Jan. 12: A week after more than 70 migrant workers were killed in Assam by Ulfa militants, Prime Minister Manmohan Singh has decided to visit the affected families in the state on Tuesday.
During his daylong visit to Assam, Singh will also hold talks with officials of the state government and the army.
The Prime Minister will visit the state immediately after he returns from a trip to the Philippines.
The situation has eased somewhat and the atmosphere of fear is slowly subsiding in Assam. In Tinsukia, which had witnessed some of the worst massacres, curfew was relaxed from 7 am to 10 pm in view of the improvement in the situation. Another reason for relaxation of curfew is the Bihu festival.
In Jorhat today, over 5,000 people, mostly schoolchildren, took out a procession headed by a local musical band, the Brahmaputra Boys, in a bid to spread the message of peace.
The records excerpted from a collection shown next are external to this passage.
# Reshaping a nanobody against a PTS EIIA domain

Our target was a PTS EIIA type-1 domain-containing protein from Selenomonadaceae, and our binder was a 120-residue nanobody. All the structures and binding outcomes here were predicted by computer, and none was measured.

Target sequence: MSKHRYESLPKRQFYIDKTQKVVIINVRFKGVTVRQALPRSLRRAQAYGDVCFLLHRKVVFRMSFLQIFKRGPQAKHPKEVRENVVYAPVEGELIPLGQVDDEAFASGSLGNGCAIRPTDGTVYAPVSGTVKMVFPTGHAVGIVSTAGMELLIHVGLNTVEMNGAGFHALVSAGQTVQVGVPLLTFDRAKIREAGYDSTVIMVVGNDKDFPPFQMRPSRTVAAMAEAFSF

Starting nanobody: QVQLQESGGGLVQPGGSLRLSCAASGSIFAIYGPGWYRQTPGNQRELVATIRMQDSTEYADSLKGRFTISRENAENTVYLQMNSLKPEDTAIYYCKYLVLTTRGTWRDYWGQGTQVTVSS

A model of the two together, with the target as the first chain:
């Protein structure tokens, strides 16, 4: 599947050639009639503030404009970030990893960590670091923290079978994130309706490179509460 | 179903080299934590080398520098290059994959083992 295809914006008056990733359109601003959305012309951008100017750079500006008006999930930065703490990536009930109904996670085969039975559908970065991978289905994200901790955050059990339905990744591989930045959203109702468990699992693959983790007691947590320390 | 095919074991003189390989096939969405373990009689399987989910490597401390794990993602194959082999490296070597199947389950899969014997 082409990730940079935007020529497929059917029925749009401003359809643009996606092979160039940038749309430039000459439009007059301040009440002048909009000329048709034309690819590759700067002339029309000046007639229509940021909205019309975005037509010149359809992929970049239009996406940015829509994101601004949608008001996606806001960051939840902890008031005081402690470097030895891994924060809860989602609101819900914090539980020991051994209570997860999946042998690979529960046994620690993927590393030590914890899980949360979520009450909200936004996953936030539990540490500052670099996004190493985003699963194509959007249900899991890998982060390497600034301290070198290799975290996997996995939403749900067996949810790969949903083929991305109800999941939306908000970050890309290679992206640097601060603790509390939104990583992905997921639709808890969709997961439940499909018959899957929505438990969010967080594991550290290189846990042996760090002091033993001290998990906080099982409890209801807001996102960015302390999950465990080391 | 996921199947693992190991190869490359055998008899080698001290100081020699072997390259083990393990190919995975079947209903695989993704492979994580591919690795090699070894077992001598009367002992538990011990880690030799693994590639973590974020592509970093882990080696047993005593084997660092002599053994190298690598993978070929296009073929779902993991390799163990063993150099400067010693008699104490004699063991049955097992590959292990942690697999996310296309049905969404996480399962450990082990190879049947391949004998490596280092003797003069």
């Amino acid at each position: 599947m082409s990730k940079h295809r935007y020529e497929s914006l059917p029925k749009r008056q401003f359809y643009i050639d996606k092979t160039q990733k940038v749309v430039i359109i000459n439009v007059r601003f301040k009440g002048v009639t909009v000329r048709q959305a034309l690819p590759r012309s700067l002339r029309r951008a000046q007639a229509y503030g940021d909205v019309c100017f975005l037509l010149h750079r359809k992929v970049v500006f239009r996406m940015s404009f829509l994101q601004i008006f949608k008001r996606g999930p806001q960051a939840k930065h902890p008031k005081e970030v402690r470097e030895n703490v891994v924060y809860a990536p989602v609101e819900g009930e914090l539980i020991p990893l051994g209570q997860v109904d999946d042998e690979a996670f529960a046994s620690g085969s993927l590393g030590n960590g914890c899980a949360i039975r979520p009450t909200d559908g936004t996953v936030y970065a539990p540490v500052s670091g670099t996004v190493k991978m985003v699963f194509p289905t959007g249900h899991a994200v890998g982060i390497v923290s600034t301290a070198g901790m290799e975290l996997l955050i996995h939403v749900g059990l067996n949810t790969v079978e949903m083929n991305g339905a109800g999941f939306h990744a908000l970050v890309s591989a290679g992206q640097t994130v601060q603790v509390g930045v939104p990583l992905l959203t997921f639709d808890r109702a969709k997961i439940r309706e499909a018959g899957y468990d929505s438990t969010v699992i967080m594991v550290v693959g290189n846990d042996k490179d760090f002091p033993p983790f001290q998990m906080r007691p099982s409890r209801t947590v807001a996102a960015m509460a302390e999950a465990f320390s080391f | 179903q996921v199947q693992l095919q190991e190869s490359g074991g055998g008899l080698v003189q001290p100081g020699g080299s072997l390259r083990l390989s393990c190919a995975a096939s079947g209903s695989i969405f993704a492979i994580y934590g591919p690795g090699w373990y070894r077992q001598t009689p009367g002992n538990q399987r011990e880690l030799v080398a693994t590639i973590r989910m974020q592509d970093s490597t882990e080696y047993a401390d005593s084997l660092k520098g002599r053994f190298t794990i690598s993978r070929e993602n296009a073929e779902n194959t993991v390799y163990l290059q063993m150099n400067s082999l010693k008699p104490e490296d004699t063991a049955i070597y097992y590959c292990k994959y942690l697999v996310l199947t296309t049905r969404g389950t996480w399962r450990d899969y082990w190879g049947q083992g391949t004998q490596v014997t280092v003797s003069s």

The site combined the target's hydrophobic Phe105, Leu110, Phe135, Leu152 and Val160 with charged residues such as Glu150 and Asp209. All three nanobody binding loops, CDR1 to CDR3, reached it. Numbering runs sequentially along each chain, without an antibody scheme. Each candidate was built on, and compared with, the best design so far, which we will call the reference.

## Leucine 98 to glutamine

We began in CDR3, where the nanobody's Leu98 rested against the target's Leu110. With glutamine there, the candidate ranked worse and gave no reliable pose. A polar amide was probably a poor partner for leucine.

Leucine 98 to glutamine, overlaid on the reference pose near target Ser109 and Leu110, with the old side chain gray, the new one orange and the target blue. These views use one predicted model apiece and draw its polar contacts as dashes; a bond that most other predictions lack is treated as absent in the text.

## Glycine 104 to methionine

It was organised under the aegis of the district administration, adds our correspondent.
The procession took to the main streets with songs calling for peace, including compositions of Assamese literary giants Bishnu Prasad Rabha and Jyoti Prasad Agarwalla. Jorhat deputy commissioner L.S. Changsang flagged off the peace rally in the morning.
Even as Manmohan Singh’s visit to Assam was being planned, Bihar chief minister Nitish Kumar today sought the Prime Minister’s intervention to instil security and confidence among the people. He expressed apprehensions of a backlash in his state if the killing of migrant workers in Assam was not contained immediately.
“I am afraid that the situation, if not contained immediately in Assam, may lead to a backlash in many parts of Bihar,” Kumar said in a letter faxed to the Prime Minister.
He drew Singh’s attention to the “extremely grim” situation in Assam, pointing out that according to information collected by a high-level ministerial team sent to that state, at least 60 migrant labourers from Bihar had lost their lives.
“Despite claims by the Assam government that it has taken steps for controlling the situation, a sense of insecurity in certain sections of the state has not faded away yet,” he said.